Recursive type definitions? Self keyword? Let’s look at some examples. First, consider the humble linked list, the nodes of which contain some data and possibly also a link to another node:

struct LinkedList {
    data: u8,
    link: Option<Box<LinkedList>>,
}

The link field refers back to the object’s own type, so this is a recursive type definition. In this case, the data field contains a u8. Except, actually, the requirements just changed. Now the data needs to be generic. Okay, just a little change to make:

struct LinkedList<T> {
    data: T,
    link: Option<Box<LinkedList<T>>>,
}

Obviously the data field was updated, and the struct had to be made generic accordingly. But on top of that, the recursive field also had to be updated. Kind of annoying, but it should be fine going forward. Except, no, wait, the requirements changed again. Now instead of an owned value, we’re going to take a reference. Gotta update with a lifetime now:

struct LinkedList<'t, T> {
    data: &'t T,
    link: Option<Box<LinkedList<'t, T>>>,
}

Okay I am starting not to like this. Every time the struct gets updated, the recursive field gets updated too. Lifetime soup. There’s gotta be a better way. Oh hey, there is. Clippy says:

error: unnecessary structure name repetition
  |
  |     link: Option<Box<LinkedList<'t, T>>>,
  |                      ^^^^^^^^^^^^^^^^^ help: use the applicable keyword: `Self`

Instead of explicitly referring to the object by name, the Self keyword can be used instead:

struct LinkedList<'t, T> {
    data: &'t T,
    link: Option<Box<Self>>,
}

Well would you look at that. Now the type definition can undergo further changes and the recursive field can be left undisturbed.

Self is not just for struct. It is also for enum. For example, the definition of a basic Lisp language:

enum Expr<NumType, SymType> {
    Number(NumType),
    Symbol(SymType),
    Define(SymType, Box<Self>),
    Call(Box<Self>, Vec<Self>),
    Lambda(Vec<SymType>, Box<Self>),
    If(Box<Self>, Box<Self>, Box<Self>),
}

The Rust language reference also says that union can be recursive. But unions are already unsafe, so I didn’t implement this new feature for them. Recursive unions are not just unsafe, but exotically unsafe, and probably shouldn’t be messed with.

It might be argued that using Self in type definitions is not idiomatic. Certainly it is not very common. But to me that just means it is a good language feature that is poorly publicized. I myself didn’t learn about it until I had to update a recursive struct to be generic. I was annoyed that the use_self lint hadn’t alread told me that Self could be used there. Hence the new feature.
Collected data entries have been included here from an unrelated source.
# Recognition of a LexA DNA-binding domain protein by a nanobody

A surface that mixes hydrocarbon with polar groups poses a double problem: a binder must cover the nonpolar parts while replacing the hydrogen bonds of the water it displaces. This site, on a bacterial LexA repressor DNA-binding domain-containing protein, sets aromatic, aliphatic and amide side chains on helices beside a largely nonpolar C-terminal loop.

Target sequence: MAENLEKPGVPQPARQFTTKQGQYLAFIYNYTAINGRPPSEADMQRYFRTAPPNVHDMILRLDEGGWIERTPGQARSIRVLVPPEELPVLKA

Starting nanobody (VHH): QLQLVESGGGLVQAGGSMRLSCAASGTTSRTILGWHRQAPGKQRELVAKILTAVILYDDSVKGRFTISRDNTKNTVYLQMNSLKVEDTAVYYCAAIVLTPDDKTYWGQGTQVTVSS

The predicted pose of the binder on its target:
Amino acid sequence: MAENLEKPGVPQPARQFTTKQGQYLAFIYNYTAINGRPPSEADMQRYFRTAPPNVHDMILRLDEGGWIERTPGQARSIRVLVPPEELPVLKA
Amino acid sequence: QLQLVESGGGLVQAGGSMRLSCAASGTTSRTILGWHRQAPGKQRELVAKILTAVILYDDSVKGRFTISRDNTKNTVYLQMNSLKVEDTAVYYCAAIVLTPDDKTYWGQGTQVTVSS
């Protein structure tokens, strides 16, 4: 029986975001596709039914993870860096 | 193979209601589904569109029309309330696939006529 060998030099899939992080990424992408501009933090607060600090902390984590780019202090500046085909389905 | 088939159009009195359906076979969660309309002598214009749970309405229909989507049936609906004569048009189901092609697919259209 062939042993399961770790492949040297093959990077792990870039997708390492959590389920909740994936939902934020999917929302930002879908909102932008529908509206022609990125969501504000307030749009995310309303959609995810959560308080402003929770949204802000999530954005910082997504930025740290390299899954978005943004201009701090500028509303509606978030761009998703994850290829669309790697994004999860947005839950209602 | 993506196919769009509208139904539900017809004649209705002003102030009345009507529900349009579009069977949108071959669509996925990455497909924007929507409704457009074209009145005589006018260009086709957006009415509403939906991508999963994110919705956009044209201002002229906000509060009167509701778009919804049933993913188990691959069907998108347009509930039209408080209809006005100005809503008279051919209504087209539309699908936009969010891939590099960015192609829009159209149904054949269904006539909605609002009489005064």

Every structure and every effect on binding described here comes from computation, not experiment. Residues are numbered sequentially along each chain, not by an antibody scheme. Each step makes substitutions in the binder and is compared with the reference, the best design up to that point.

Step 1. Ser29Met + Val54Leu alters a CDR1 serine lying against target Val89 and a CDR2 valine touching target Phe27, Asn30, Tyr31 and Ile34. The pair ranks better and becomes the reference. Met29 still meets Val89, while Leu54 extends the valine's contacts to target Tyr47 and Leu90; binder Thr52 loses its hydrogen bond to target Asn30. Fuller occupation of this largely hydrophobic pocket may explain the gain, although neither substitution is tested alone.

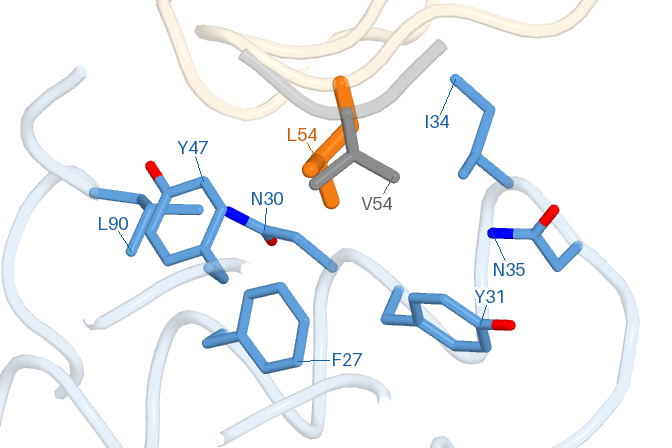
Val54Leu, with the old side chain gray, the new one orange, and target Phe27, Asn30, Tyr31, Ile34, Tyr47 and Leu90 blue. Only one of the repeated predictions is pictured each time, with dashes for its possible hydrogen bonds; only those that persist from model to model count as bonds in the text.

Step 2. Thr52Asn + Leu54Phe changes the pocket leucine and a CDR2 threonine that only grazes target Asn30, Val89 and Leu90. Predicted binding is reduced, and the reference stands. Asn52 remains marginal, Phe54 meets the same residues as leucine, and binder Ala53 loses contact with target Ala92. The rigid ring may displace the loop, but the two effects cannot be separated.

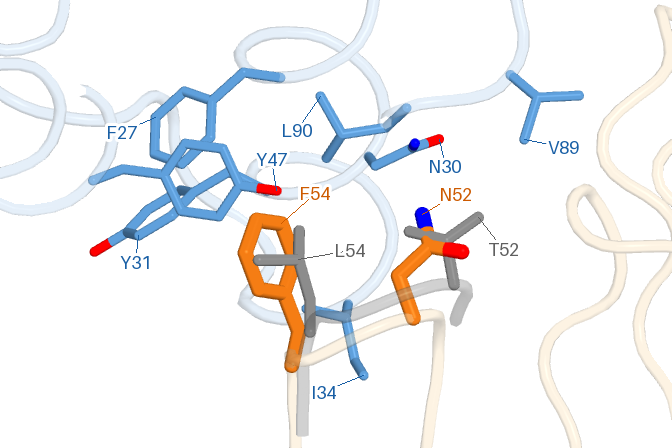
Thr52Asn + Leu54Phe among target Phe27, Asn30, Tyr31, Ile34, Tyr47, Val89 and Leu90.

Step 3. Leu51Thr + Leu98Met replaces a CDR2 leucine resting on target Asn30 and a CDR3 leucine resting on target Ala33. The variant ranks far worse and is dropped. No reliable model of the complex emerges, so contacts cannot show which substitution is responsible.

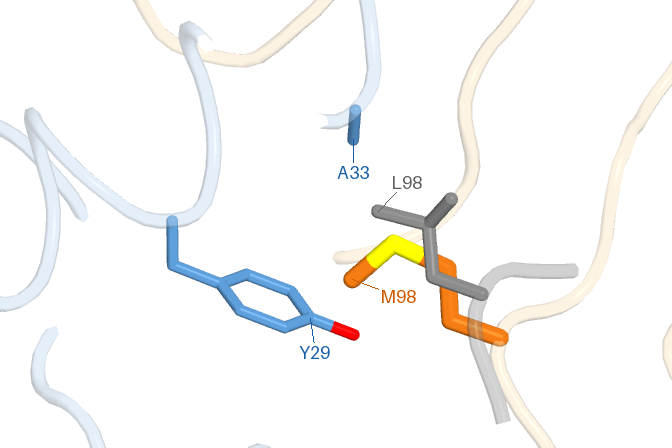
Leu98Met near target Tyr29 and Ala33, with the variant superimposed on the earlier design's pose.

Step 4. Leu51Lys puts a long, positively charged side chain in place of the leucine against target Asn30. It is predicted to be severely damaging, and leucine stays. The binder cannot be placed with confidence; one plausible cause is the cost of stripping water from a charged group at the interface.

But still, what if you have recursive type definitions and you enable the opt-in use_self lint and you really, really do not want to use Self? Well there is something for you too. Just add recursive-self-in-type-definitions = false to your Clippy configuration file and you won’t have to hear about it.

Discussion Questions

  1. Have you used Self in recursive type definitions?
  2. Were you aware that this is even possible?
  3. Have you used Self in impl blocks?
  4. Does the new check have any false negatives?
  5. Does the new check have any false positives?
  6. Are there any uses for recursive unions?